「週2、3日だけやる」が
一番続かないパターン

 続けることの最大の敵は、「やらない」ことと「やめる」こと。

「週に3回やる」だと、週に4回やらない日ができる。だいたい最初の2、3週間はそのペースで続けられる。

 でもそのうち「今日休むけど明日はやる」、そして翌日がきて「今日は忙しいから明日にしよう」、そうやって「やる日」「やらない日」がいりまじって、いつのまにか毎日が「やらない日」、たまに「やる日」になってそのうちまったくやらなくなる。

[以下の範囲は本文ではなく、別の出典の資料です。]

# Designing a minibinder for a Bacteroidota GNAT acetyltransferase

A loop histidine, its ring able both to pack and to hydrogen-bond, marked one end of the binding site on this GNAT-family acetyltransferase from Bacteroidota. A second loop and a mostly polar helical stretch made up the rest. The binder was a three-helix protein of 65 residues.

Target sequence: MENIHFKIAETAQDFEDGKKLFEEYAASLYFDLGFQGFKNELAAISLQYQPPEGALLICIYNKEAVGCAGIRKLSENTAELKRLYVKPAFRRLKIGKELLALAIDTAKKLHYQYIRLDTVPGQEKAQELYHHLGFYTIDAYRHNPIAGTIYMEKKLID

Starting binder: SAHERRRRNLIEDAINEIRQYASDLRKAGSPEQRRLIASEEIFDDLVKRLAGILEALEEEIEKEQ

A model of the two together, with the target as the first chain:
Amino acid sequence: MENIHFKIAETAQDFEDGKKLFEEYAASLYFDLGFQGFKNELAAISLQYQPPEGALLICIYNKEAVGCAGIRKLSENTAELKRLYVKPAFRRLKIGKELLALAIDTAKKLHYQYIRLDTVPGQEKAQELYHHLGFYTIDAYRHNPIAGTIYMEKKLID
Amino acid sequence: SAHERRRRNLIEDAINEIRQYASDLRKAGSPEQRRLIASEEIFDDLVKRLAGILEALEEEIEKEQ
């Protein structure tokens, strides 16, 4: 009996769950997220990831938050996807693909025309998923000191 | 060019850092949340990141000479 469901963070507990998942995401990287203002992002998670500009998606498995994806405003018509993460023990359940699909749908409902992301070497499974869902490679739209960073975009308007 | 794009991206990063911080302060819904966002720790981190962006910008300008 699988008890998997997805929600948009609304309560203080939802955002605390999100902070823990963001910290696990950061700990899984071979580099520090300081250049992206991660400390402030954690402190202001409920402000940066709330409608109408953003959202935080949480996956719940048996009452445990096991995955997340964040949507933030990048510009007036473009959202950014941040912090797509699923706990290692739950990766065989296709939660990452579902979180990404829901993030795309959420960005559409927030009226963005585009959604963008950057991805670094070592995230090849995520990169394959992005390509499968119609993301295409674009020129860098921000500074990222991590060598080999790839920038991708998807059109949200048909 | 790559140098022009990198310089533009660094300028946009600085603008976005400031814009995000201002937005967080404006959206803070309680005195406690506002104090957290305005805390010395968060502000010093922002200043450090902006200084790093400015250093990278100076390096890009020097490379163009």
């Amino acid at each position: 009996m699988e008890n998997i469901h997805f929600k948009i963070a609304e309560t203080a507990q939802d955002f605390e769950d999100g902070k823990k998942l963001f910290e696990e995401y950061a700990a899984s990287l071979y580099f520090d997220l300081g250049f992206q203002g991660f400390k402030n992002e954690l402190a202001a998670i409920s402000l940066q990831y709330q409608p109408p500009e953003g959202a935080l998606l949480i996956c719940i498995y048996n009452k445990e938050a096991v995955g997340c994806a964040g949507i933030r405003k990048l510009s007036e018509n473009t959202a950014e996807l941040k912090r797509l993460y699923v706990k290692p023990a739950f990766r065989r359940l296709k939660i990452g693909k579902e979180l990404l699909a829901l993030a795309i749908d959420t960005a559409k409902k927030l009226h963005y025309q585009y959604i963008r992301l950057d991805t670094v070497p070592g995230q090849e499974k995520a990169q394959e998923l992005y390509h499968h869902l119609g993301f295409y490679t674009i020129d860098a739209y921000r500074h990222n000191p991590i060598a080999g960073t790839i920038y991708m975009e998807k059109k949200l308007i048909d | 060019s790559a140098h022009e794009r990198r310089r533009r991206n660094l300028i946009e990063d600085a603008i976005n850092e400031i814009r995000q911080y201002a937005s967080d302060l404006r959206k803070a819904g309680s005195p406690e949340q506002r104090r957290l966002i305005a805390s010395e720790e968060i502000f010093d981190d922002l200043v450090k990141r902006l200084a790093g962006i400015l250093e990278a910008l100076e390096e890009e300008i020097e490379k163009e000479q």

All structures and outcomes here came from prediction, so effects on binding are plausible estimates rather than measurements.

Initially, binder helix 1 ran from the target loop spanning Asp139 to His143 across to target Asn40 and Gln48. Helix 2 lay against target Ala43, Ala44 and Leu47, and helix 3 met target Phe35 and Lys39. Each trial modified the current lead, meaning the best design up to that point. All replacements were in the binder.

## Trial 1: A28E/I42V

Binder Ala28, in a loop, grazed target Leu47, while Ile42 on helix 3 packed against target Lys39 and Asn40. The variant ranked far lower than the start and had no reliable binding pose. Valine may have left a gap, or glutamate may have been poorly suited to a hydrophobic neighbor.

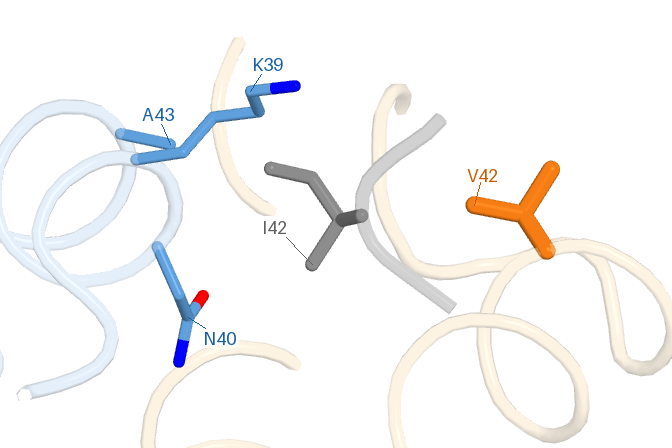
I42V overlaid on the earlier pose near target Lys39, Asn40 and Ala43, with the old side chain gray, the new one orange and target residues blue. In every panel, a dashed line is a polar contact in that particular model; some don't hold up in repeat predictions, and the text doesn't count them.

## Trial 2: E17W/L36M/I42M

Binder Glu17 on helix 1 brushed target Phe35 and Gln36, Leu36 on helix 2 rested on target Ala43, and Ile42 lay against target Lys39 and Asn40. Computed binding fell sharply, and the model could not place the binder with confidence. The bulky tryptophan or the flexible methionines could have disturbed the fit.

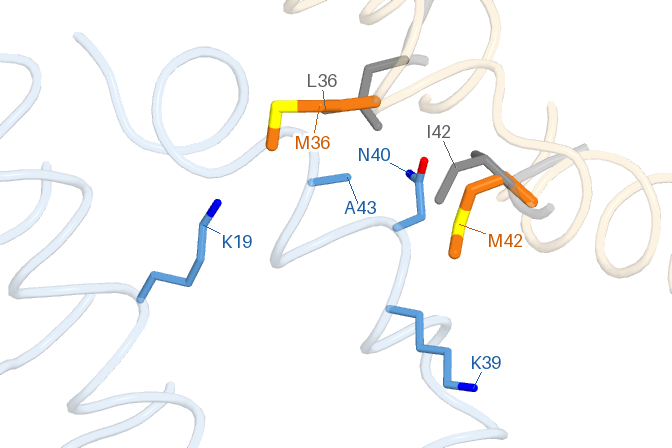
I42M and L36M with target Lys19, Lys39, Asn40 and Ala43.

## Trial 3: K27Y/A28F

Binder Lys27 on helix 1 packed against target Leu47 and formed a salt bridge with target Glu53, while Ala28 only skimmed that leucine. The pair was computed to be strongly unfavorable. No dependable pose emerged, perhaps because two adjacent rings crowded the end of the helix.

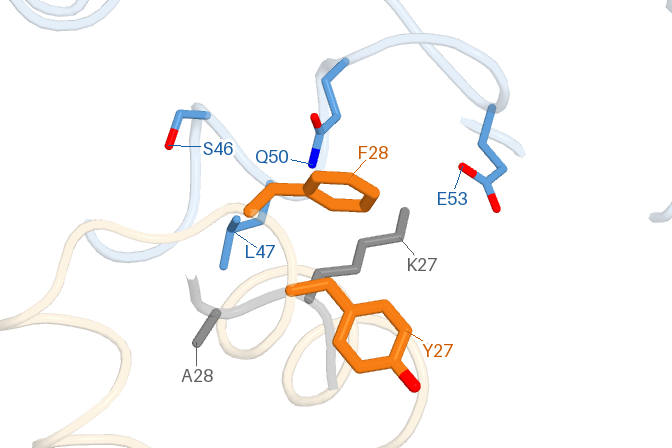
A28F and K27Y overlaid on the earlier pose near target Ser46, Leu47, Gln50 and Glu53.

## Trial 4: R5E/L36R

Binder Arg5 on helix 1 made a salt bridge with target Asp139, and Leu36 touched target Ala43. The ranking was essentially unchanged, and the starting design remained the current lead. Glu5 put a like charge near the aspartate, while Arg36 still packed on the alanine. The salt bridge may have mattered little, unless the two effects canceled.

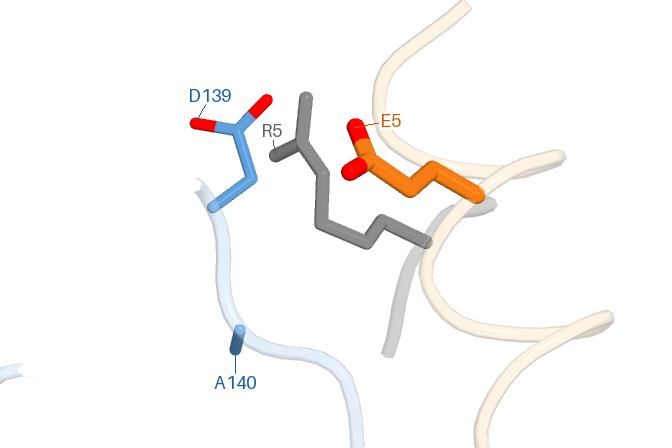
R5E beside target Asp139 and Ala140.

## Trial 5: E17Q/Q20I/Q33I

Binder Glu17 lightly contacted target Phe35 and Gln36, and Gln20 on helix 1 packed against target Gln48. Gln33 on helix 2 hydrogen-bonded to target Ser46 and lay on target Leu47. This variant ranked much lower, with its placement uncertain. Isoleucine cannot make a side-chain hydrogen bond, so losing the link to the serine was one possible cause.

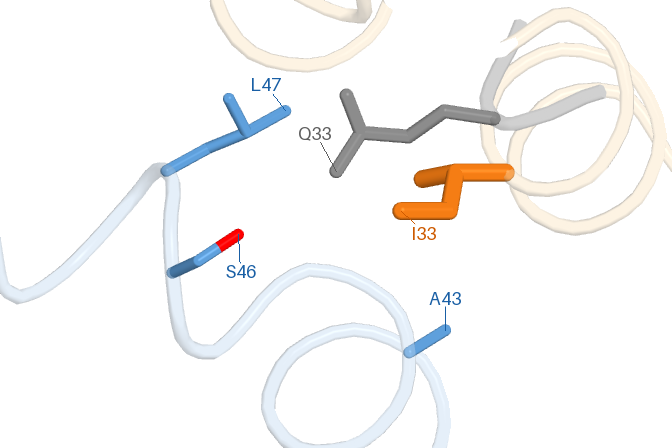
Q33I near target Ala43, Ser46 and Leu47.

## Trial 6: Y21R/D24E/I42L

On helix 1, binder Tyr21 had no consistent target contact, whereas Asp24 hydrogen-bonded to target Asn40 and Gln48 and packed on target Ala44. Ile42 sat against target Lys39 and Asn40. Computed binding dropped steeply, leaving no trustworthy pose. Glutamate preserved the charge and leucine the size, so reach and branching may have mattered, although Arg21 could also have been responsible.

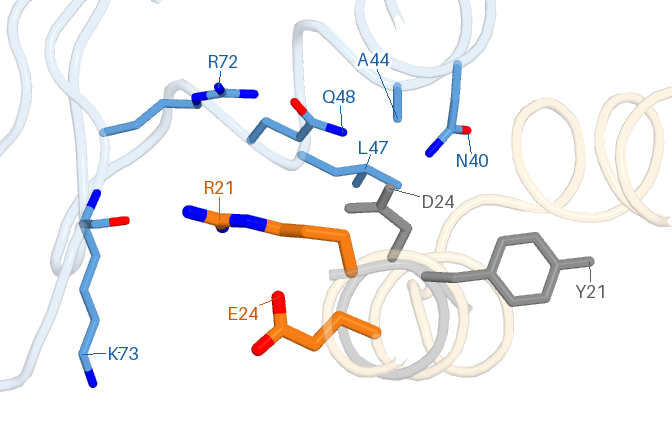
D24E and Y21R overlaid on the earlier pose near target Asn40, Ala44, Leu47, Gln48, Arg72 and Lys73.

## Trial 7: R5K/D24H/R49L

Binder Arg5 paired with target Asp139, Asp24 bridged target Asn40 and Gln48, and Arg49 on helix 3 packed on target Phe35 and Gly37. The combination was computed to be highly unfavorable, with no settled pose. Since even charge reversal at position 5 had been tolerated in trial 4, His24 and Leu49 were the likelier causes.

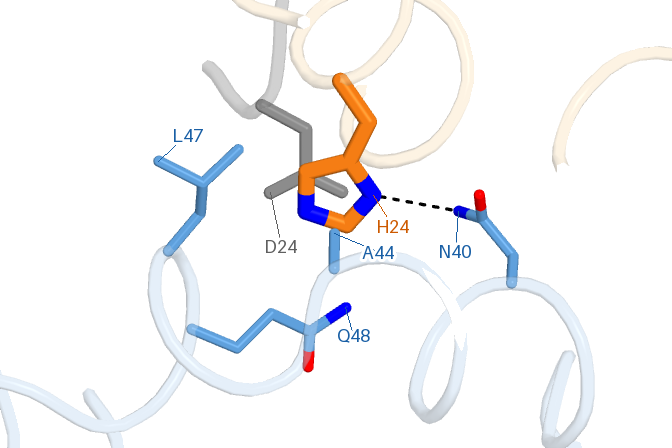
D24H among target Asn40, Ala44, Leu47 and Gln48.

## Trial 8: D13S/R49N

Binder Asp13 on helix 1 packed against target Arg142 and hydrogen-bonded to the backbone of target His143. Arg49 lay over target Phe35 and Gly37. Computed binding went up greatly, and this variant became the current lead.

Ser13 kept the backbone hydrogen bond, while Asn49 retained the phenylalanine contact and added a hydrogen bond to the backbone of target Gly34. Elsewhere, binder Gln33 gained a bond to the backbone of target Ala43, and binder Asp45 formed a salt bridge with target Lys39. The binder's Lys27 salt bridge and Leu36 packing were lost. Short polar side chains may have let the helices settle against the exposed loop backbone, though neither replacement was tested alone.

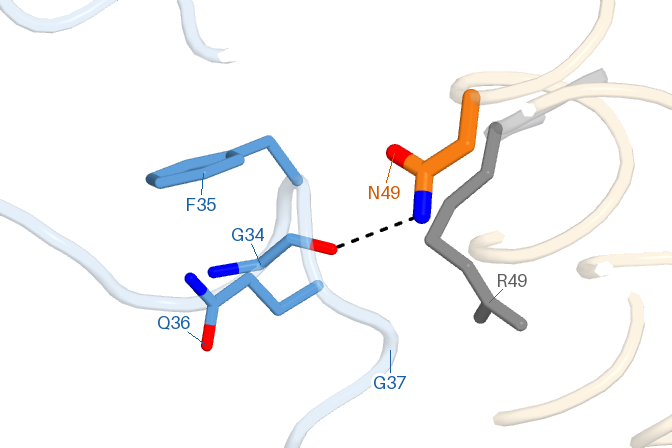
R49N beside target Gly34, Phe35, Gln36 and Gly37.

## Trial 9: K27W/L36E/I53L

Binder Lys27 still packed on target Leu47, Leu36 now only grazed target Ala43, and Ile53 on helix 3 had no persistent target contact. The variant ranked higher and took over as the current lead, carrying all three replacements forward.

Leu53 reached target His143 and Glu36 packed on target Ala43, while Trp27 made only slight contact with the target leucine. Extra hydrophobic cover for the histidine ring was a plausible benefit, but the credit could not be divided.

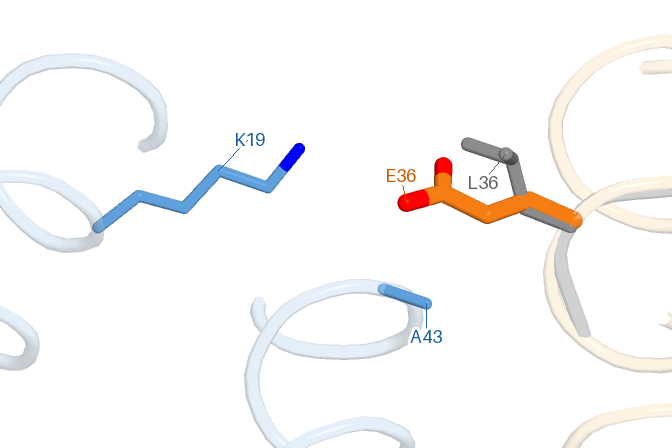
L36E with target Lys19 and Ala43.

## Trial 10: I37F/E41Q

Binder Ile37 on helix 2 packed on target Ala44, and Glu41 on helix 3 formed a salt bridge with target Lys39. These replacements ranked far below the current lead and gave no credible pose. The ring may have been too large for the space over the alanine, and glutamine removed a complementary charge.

 たまに知り合いがブログをはじめるとだいたいこのパターンで終わっていく。

 このパターンよくわかる。以前の自分がそうだったから。

 たまにやる、気分が乗ったらやる。それで続くわけがない。

 人間の意志はそれほど強くない。続くようになるには毎日やることなのだ。

 20年くらい前からブログを書いているのだけど、「気が向いたら書く」っていう更新の仕方をしていたら、仕事が忙しくなっていつのまにか更新頻度が減って、年に数回しか書かなくなってしまった。

 でもある日「毎日書こう」と決めてみたら、毎日更新するようになった。

 それから8年近く、本当に毎日更新が続いている。

やるやらないを気に掛ける前に
「毎日やる」ことが近道

 続ける秘訣は「毎日やる」なのだ。

 これが絶対に続く「すごい」やり方だ。いや、本当。毎日やれば絶対に続くから。

「できない日」はやらなくていい。できない日は仕方ない。

 大切なのは「毎日やる」と決めること。

 ラクに続けるには、選択肢を減らすのがいちばん手っ取り早い。

 まず「やらない」という選択肢をなくしてしまう。

「やる」「やらない」をいちいち毎日考えないようにする。

 そのために「毎日やる」と決めるのだ。

 これで「やらない」という選択肢がなくなる。

 それだけで「続ける」ことは格段にラクになる。

 実際、「毎日やる」と思ってずっと続けていると、「やらない」という選択肢を自然に考えなくなっていく。

 そのうち「やる」のがあまりに当たり前になって、そのことすら考えなくなる。

 多少困難なことも、いつのまにか当たり前のことになっていく。

『「やりたいこと」も「やるべきこと」も全部できる!続ける思考』書影「やりたいこと」も「やるべきこと」も全部できる!続ける思考』(井上新八、ディスカヴァー・トゥエンティワン

 どのくらいでそうなるのかは人によって差はあるだろうけど、わたしの場合、「毎日4分筋トレする」くらいのことなら2カ月続けたらだいたいペースがつかめてくる。

 実際、66日ルールというのがあって、「習慣はだいたい66日で定着する」らしい。

 ロンドン大学のフィリッパ・ラリー博士が研究論文でそう提唱している。

 ただ、「毎日1冊本を読む」くらいハードルの高いことだと、ラクに続けられるようになるにはもっとかかる。

 わたしの経験上、困難なことだと無意識でできるようになるまで1年半。だいたい500日間毎日続けると、「続ける」ことが無意識に変わる気がする。